%%

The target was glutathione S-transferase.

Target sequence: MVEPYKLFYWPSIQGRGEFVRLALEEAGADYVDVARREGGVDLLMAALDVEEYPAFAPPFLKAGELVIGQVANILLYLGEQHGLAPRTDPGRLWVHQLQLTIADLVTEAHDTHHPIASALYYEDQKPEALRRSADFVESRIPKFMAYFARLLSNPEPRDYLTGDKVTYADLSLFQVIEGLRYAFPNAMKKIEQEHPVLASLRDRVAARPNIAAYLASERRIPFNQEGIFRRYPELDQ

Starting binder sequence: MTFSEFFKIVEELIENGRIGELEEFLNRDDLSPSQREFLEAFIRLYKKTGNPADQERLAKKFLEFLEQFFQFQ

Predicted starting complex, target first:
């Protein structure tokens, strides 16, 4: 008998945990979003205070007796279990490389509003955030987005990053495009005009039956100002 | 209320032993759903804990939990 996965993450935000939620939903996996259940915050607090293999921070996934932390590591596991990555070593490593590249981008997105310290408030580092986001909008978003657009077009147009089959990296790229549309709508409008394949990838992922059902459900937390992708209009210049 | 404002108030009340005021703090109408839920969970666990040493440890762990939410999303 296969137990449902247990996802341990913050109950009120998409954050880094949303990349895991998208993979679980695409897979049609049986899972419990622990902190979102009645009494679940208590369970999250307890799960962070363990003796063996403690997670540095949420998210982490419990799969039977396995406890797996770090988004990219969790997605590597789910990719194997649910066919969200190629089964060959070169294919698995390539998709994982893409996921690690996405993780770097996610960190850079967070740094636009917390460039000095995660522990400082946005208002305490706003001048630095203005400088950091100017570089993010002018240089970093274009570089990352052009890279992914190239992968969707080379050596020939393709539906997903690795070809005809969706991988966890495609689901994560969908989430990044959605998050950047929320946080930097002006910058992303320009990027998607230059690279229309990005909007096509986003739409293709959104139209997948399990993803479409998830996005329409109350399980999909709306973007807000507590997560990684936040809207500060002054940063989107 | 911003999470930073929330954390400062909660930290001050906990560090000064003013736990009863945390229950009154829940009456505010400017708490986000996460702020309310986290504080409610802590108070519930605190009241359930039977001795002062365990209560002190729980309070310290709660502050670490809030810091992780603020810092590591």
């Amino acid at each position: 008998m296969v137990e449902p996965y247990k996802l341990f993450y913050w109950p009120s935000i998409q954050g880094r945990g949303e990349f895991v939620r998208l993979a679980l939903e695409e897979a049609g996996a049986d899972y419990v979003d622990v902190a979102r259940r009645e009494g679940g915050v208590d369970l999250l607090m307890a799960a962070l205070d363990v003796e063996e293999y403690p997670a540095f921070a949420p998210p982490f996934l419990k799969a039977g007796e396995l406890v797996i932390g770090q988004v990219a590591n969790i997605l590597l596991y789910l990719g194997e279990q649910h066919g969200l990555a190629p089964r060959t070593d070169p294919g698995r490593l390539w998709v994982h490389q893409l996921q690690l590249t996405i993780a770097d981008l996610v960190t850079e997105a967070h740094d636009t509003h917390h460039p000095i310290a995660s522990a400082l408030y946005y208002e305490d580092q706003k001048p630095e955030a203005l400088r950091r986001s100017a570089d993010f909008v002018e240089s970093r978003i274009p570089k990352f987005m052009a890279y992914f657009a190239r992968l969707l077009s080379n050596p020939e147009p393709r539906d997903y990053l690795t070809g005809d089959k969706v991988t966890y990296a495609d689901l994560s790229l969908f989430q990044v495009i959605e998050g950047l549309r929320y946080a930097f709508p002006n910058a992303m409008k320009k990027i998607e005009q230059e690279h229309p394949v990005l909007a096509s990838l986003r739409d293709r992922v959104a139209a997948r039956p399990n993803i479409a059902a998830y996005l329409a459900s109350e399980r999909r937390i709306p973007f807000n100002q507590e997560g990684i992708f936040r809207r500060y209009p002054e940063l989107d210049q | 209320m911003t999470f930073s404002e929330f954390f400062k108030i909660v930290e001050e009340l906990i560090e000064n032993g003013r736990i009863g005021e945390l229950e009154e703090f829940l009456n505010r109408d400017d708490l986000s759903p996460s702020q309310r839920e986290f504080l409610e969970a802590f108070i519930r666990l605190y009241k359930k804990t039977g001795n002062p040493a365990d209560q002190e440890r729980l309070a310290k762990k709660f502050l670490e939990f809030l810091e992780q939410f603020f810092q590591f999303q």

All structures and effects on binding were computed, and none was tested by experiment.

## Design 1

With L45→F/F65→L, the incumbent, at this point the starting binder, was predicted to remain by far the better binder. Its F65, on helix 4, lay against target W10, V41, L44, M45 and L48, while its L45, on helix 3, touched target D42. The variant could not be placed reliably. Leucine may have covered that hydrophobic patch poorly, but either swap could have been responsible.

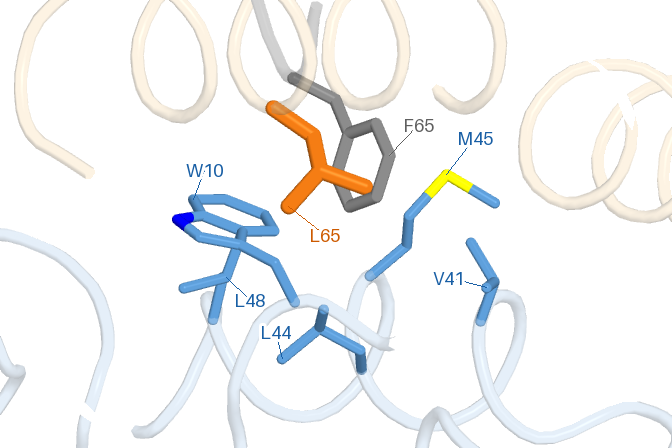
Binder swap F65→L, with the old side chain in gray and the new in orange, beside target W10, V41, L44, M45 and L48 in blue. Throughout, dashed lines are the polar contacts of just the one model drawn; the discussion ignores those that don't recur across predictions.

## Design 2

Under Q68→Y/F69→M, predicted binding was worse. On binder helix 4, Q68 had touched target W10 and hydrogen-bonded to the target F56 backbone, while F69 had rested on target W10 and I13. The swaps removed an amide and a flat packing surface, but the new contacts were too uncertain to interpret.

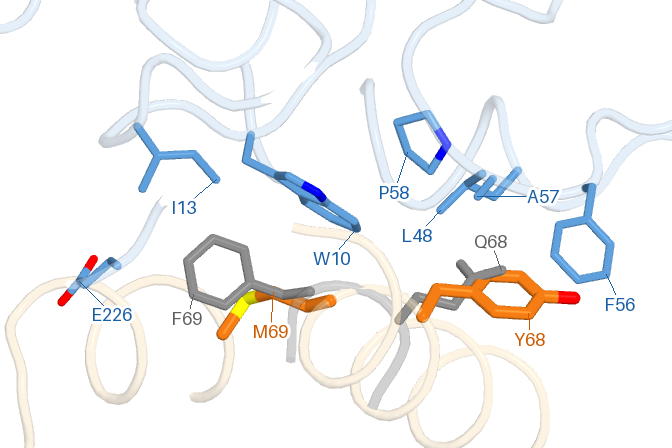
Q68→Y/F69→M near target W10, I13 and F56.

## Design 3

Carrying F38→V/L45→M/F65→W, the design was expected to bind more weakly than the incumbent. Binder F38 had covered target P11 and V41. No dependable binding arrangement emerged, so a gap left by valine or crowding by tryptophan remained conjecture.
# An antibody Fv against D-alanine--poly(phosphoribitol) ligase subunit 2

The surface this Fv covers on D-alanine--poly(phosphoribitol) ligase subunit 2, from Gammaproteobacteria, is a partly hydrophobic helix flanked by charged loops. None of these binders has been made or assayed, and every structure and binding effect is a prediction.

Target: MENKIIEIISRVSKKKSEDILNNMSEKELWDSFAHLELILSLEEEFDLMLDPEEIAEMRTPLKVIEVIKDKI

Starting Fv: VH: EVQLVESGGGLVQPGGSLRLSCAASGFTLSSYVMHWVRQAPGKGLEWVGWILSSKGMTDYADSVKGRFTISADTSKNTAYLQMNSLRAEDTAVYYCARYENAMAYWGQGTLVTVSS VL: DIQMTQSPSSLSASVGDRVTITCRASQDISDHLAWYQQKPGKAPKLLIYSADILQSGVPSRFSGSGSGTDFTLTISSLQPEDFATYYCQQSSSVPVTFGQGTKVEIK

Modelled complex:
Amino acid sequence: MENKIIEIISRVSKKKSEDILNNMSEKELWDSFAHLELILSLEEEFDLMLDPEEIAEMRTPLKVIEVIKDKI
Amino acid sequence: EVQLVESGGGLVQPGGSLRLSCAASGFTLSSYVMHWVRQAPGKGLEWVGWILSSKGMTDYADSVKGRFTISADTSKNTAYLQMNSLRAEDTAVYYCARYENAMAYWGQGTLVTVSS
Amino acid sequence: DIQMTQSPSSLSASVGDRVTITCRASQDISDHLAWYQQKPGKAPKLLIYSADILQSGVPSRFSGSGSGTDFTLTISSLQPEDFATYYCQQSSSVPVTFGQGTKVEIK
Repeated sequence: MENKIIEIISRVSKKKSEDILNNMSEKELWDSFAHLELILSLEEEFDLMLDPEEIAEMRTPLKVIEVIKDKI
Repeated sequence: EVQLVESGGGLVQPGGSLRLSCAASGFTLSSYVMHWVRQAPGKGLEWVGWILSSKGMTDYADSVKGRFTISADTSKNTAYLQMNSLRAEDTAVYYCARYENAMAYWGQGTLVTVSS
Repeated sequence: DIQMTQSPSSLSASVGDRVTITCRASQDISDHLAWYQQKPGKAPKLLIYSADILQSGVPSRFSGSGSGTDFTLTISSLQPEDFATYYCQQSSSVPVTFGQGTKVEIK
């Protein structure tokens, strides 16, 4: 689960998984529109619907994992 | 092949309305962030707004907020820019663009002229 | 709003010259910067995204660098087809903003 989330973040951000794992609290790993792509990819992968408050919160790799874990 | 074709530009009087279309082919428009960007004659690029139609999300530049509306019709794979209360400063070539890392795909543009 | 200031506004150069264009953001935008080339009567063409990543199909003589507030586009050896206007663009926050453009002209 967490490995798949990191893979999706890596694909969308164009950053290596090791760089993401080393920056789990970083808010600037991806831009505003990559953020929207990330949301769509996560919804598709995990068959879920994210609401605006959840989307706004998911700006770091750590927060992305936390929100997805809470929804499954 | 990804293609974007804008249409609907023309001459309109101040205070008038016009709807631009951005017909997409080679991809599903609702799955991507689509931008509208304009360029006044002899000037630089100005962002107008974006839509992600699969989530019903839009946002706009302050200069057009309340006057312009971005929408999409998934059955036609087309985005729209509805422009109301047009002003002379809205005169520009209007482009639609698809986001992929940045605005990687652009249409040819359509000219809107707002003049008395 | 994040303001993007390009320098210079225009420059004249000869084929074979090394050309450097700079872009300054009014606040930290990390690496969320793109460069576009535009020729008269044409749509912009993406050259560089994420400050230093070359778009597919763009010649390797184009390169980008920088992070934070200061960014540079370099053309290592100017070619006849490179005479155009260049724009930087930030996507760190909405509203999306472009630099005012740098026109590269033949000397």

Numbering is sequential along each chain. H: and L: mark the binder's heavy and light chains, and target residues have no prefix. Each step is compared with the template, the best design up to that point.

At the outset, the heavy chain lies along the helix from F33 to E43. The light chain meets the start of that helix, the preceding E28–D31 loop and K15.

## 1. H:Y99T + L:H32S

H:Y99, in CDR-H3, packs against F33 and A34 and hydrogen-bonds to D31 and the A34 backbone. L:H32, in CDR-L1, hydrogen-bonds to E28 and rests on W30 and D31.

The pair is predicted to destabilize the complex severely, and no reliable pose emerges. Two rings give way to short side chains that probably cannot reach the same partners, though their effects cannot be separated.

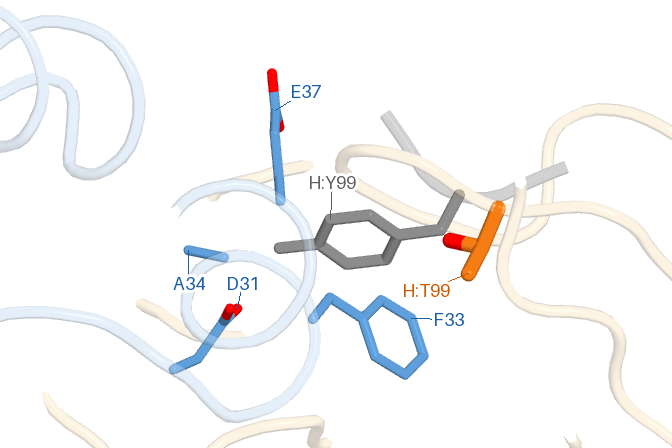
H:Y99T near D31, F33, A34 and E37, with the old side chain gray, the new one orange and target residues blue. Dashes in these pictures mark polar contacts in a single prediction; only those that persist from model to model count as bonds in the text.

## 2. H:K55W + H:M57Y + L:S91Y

%%

### Exercise
Your copy should hold exactly the lines from the one that contains "At the outset, the" through the final line of the data, both ends included, and no pictures.

### The completed task
At the outset, the heavy chain lies along the helix from F33 to E43. The light chain meets the start of that helix, the preceding E28–D31 loop and K15.

## 1. H:Y99T + L:H32S

H:Y99, in CDR-H3, packs against F33 and A34 and hydrogen-bonds to D31 and the A34 backbone. L:H32, in CDR-L1, hydrogen-bonds to E28 and rests on W30 and D31.

The pair is predicted to destabilize the complex severely, and no reliable pose emerges. Two rings give way to short side chains that probably cannot reach the same partners, though their effects cannot be separated.

H:Y99T near D31, F33, A34 and E37, with the old side chain gray, the new one orange and target residues blue. Dashes in these pictures mark polar contacts in a single prediction; only those that persist from model to model count as bonds in the text.

## 2. H:K55W + H:M57Y + L:S91Y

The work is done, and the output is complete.